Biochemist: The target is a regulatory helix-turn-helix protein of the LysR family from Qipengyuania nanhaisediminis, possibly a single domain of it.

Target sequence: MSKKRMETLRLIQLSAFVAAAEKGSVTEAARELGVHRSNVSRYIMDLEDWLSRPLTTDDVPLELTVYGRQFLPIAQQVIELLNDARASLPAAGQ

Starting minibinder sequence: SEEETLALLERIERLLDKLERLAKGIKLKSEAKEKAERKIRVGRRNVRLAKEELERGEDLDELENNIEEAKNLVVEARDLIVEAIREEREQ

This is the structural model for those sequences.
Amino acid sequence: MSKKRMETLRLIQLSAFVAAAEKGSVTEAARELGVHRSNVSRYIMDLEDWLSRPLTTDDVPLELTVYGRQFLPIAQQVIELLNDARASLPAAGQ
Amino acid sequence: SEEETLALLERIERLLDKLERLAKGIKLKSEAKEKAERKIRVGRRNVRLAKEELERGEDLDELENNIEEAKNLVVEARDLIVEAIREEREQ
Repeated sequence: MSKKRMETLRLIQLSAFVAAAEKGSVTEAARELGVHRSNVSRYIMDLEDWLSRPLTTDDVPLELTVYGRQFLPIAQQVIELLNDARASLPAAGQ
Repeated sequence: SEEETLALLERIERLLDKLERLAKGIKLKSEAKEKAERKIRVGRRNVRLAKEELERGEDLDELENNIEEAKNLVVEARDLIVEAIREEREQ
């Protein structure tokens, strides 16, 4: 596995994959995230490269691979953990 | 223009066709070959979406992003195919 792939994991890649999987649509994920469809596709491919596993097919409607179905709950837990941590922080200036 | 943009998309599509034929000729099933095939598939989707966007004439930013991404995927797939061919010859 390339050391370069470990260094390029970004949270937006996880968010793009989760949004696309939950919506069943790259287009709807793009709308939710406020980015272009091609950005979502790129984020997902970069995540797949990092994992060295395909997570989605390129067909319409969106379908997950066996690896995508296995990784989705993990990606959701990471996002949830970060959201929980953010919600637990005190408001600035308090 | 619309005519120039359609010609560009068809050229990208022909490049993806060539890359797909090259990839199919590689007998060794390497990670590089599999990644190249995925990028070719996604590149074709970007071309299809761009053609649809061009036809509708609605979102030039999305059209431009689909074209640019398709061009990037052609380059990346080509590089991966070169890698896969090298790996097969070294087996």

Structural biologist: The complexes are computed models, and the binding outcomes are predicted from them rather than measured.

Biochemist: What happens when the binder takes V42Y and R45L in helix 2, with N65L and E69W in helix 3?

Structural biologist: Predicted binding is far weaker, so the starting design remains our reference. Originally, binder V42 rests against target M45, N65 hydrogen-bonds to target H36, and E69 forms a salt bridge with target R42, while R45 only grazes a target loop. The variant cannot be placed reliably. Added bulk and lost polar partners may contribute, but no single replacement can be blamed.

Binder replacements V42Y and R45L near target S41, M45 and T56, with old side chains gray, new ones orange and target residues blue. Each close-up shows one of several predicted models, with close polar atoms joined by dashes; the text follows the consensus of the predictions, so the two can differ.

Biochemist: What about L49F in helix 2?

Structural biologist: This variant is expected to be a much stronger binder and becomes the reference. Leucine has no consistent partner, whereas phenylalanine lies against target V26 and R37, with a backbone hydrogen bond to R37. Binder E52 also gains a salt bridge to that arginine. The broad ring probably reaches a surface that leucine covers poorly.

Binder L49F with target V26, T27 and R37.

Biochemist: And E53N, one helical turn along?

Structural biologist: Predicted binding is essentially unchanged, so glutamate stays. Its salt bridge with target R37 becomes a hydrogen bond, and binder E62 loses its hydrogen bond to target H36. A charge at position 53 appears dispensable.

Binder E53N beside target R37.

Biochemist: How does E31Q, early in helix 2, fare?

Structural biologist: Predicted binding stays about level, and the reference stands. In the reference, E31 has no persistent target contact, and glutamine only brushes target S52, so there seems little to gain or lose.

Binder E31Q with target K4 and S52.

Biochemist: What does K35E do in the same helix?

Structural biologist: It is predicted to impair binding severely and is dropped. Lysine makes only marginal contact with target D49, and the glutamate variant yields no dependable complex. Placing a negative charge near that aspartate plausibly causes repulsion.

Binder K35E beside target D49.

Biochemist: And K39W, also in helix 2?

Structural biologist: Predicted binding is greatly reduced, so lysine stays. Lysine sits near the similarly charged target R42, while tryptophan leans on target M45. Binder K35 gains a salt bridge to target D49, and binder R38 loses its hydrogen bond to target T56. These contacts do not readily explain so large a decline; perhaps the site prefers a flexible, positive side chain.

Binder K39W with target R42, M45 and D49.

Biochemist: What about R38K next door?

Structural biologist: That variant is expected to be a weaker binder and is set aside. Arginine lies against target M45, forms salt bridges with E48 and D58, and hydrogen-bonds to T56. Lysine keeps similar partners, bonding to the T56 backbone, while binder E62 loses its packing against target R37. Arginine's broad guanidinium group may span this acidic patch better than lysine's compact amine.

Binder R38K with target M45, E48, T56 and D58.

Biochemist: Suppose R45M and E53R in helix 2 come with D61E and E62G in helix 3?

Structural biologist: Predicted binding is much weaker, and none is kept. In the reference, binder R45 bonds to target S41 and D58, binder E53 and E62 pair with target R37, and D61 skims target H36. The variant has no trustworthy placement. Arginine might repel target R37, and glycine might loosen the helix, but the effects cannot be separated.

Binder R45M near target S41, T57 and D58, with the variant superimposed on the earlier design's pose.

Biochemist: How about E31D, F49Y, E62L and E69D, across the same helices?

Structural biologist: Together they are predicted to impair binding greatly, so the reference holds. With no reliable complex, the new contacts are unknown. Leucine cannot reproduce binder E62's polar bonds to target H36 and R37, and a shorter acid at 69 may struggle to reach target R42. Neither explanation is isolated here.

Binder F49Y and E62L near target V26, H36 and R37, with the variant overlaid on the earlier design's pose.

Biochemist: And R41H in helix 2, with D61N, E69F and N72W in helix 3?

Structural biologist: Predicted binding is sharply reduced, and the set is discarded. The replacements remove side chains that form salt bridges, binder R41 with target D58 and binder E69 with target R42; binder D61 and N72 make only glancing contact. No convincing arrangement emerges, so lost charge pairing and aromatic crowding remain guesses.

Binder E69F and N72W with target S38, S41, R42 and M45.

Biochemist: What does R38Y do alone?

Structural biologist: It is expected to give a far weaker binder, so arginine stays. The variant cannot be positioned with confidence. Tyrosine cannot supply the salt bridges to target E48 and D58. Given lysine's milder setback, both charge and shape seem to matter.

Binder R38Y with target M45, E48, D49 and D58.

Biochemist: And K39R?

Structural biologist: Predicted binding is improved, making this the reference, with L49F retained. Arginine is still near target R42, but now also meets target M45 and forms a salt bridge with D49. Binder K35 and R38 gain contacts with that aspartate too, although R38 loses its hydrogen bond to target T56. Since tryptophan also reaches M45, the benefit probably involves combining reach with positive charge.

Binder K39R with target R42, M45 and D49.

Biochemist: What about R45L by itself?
————————
TRY IT:
Copy every record shown above, exactly and completely.

ANSWER SPACE:
Biochemist: The target is a regulatory helix-turn-helix protein of the LysR family from Qipengyuania nanhaisediminis, possibly a single domain of it.

Target sequence: MSKKRMETLRLIQLSAFVAAAEKGSVTEAARELGVHRSNVSRYIMDLEDWLSRPLTTDDVPLELTVYGRQFLPIAQQVIELLNDARASLPAAGQ

Starting minibinder sequence: SEEETLALLERIERLLDKLERLAKGIKLKSEAKEKAERKIRVGRRNVRLAKEELERGEDLDELENNIEEAKNLVVEARDLIVEAIREEREQ

This is the structural model for those sequences.
Amino acid sequence: MSKKRMETLRLIQLSAFVAAAEKGSVTEAARELGVHRSNVSRYIMDLEDWLSRPLTTDDVPLELTVYGRQFLPIAQQVIELLNDARASLPAAGQ
Amino acid sequence: SEEETLALLERIERLLDKLERLAKGIKLKSEAKEKAERKIRVGRRNVRLAKEELERGEDLDELENNIEEAKNLVVEARDLIVEAIREEREQ
Repeated sequence: MSKKRMETLRLIQLSAFVAAAEKGSVTEAARELGVHRSNVSRYIMDLEDWLSRPLTTDDVPLELTVYGRQFLPIAQQVIELLNDARASLPAAGQ
Repeated sequence: SEEETLALLERIERLLDKLERLAKGIKLKSEAKEKAERKIRVGRRNVRLAKEELERGEDLDELENNIEEAKNLVVEARDLIVEAIREEREQ
């Protein structure tokens, strides 16, 4: 596995994959995230490269691979953990 | 223009066709070959979406992003195919 792939994991890649999987649509994920469809596709491919596993097919409607179905709950837990941590922080200036 | 943009998309599509034929000729099933095939598939989707966007004439930013991404995927797939061919010859 390339050391370069470990260094390029970004949270937006996880968010793009989760949004696309939950919506069943790259287009709807793009709308939710406020980015272009091609950005979502790129984020997902970069995540797949990092994992060295395909997570989605390129067909319409969106379908997950066996690896995508296995990784989705993990990606959701990471996002949830970060959201929980953010919600637990005190408001600035308090 | 619309005519120039359609010609560009068809050229990208022909490049993806060539890359797909090259990839199919590689007998060794390497990670590089599999990644190249995925990028070719996604590149074709970007071309299809761009053609649809061009036809509708609605979102030039999305059209431009689909074209640019398709061009990037052609380059990346080509590089991966070169890698896969090298790996097969070294087996």

Structural biologist: The complexes are computed models, and the binding outcomes are predicted from them rather than measured.

Biochemist: What happens when the binder takes V42Y and R45L in helix 2, with N65L and E69W in helix 3?

Structural biologist: Predicted binding is far weaker, so the starting design remains our reference. Originally, binder V42 rests against target M45, N65 hydrogen-bonds to target H36, and E69 forms a salt bridge with target R42, while R45 only grazes a target loop. The variant cannot be placed reliably. Added bulk and lost polar partners may contribute, but no single replacement can be blamed.

Binder replacements V42Y and R45L near target S41, M45 and T56, with old side chains gray, new ones orange and target residues blue. Each close-up shows one of several predicted models, with close polar atoms joined by dashes; the text follows the consensus of the predictions, so the two can differ.

Biochemist: What about L49F in helix 2?

Structural biologist: This variant is expected to be a much stronger binder and becomes the reference. Leucine has no consistent partner, whereas phenylalanine lies against target V26 and R37, with a backbone hydrogen bond to R37. Binder E52 also gains a salt bridge to that arginine. The broad ring probably reaches a surface that leucine covers poorly.

Binder L49F with target V26, T27 and R37.

Biochemist: And E53N, one helical turn along?

Structural biologist: Predicted binding is essentially unchanged, so glutamate stays. Its salt bridge with target R37 becomes a hydrogen bond, and binder E62 loses its hydrogen bond to target H36. A charge at position 53 appears dispensable.

Binder E53N beside target R37.

Biochemist: How does E31Q, early in helix 2, fare?

Structural biologist: Predicted binding stays about level, and the reference stands. In the reference, E31 has no persistent target contact, and glutamine only brushes target S52, so there seems little to gain or lose.

Binder E31Q with target K4 and S52.

Biochemist: What does K35E do in the same helix?

Structural biologist: It is predicted to impair binding severely and is dropped. Lysine makes only marginal contact with target D49, and the glutamate variant yields no dependable complex. Placing a negative charge near that aspartate plausibly causes repulsion.

Binder K35E beside target D49.

Biochemist: And K39W, also in helix 2?

Structural biologist: Predicted binding is greatly reduced, so lysine stays. Lysine sits near the similarly charged target R42, while tryptophan leans on target M45. Binder K35 gains a salt bridge to target D49, and binder R38 loses its hydrogen bond to target T56. These contacts do not readily explain so large a decline; perhaps the site prefers a flexible, positive side chain.

Binder K39W with target R42, M45 and D49.

Biochemist: What about R38K next door?

Structural biologist: That variant is expected to be a weaker binder and is set aside. Arginine lies against target M45, forms salt bridges with E48 and D58, and hydrogen-bonds to T56. Lysine keeps similar partners, bonding to the T56 backbone, while binder E62 loses its packing against target R37. Arginine's broad guanidinium group may span this acidic patch better than lysine's compact amine.

Binder R38K with target M45, E48, T56 and D58.

Biochemist: Suppose R45M and E53R in helix 2 come with D61E and E62G in helix 3?

Structural biologist: Predicted binding is much weaker, and none is kept. In the reference, binder R45 bonds to target S41 and D58, binder E53 and E62 pair with target R37, and D61 skims target H36. The variant has no trustworthy placement. Arginine might repel target R37, and glycine might loosen the helix, but the effects cannot be separated.

Binder R45M near target S41, T57 and D58, with the variant superimposed on the earlier design's pose.

Biochemist: How about E31D, F49Y, E62L and E69D, across the same helices?

Structural biologist: Together they are predicted to impair binding greatly, so the reference holds. With no reliable complex, the new contacts are unknown. Leucine cannot reproduce binder E62's polar bonds to target H36 and R37, and a shorter acid at 69 may struggle to reach target R42. Neither explanation is isolated here.

Binder F49Y and E62L near target V26, H36 and R37, with the variant overlaid on the earlier design's pose.

Biochemist: And R41H in helix 2, with D61N, E69F and N72W in helix 3?

Structural biologist: Predicted binding is sharply reduced, and the set is discarded. The replacements remove side chains that form salt bridges, binder R41 with target D58 and binder E69 with target R42; binder D61 and N72 make only glancing contact. No convincing arrangement emerges, so lost charge pairing and aromatic crowding remain guesses.

Binder E69F and N72W with target S38, S41, R42 and M45.

Biochemist: What does R38Y do alone?

Structural biologist: It is expected to give a far weaker binder, so arginine stays. The variant cannot be positioned with confidence. Tyrosine cannot supply the salt bridges to target E48 and D58. Given lysine's milder setback, both charge and shape seem to matter.

Binder R38Y with target M45, E48, D49 and D58.

Biochemist: And K39R?

Structural biologist: Predicted binding is improved, making this the reference, with L49F retained. Arginine is still near target R42, but now also meets target M45 and forms a salt bridge with D49. Binder K35 and R38 gain contacts with that aspartate too, although R38 loses its hydrogen bond to target T56. Since tryptophan also reaches M45, the benefit probably involves combining reach with positive charge.

Binder K39R with target R42, M45 and D49.

Biochemist: What about R45L by itself?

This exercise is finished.